## AIM OF THE TASK
Your answer should be the lines of the material that include the word "esterase".

## SUPPLIED MATERIAL
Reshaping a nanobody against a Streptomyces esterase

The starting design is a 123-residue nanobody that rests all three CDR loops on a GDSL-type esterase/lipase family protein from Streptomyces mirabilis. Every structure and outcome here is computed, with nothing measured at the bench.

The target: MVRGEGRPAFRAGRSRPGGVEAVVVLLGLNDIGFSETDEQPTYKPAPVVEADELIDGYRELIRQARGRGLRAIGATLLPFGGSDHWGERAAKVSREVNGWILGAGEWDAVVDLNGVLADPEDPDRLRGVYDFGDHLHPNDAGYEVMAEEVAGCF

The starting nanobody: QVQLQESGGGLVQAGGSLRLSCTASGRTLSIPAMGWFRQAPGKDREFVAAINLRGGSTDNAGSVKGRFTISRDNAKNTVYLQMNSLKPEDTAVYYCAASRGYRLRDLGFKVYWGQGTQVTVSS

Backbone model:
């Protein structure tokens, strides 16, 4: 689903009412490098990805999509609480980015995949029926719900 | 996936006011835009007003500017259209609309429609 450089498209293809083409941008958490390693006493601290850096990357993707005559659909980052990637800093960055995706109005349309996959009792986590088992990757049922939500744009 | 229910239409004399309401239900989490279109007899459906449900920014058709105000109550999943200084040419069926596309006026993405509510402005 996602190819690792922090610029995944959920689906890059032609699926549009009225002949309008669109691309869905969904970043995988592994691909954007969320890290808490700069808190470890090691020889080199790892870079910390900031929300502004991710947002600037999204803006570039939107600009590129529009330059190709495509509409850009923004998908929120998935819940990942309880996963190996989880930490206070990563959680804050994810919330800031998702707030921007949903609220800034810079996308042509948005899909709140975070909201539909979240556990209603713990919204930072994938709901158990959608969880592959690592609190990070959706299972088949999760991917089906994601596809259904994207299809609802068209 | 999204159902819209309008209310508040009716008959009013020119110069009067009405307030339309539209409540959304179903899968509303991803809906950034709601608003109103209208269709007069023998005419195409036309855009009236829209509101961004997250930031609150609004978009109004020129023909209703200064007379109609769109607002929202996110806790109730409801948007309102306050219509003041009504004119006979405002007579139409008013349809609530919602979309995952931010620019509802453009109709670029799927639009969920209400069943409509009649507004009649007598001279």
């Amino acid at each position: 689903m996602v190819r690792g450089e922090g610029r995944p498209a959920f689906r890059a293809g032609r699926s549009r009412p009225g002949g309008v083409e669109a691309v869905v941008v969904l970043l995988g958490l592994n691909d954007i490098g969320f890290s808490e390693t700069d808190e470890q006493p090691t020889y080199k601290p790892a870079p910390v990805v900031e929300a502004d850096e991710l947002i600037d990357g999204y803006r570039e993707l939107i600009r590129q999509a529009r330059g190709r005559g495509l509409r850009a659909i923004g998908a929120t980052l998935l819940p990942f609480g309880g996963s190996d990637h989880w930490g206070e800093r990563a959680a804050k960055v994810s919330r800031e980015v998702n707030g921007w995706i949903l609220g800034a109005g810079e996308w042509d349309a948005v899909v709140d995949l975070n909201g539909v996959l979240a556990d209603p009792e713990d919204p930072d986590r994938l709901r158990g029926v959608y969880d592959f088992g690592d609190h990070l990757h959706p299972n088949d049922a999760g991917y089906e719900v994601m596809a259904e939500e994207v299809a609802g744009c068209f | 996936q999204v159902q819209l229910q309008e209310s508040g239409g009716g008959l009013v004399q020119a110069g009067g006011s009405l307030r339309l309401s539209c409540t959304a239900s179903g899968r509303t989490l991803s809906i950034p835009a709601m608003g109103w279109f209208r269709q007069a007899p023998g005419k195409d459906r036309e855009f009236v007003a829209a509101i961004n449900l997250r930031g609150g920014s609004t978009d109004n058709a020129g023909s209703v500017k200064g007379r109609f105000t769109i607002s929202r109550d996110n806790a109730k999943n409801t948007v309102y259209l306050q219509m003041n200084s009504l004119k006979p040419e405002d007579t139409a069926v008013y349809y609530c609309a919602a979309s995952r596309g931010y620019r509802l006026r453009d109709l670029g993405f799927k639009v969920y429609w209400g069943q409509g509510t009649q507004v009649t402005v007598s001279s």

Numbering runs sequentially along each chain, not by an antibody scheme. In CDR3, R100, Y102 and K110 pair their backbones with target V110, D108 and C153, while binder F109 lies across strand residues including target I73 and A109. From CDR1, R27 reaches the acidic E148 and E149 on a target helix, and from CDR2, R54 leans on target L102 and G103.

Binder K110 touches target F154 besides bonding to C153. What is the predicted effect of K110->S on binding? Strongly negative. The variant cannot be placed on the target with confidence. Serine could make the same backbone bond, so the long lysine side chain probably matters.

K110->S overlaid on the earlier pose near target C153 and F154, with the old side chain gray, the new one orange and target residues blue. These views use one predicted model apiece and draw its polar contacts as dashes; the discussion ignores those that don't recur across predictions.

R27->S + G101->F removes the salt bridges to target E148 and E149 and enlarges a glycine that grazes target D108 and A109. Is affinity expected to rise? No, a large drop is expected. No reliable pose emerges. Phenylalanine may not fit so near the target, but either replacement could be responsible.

## RESULT OF THIS TASK
Reshaping a nanobody against a Streptomyces esterase
The starting design is a 123-residue nanobody that rests all three CDR loops on a GDSL-type esterase/lipase family protein from Streptomyces mirabilis. Every structure and outcome here is computed, with nothing measured at the bench.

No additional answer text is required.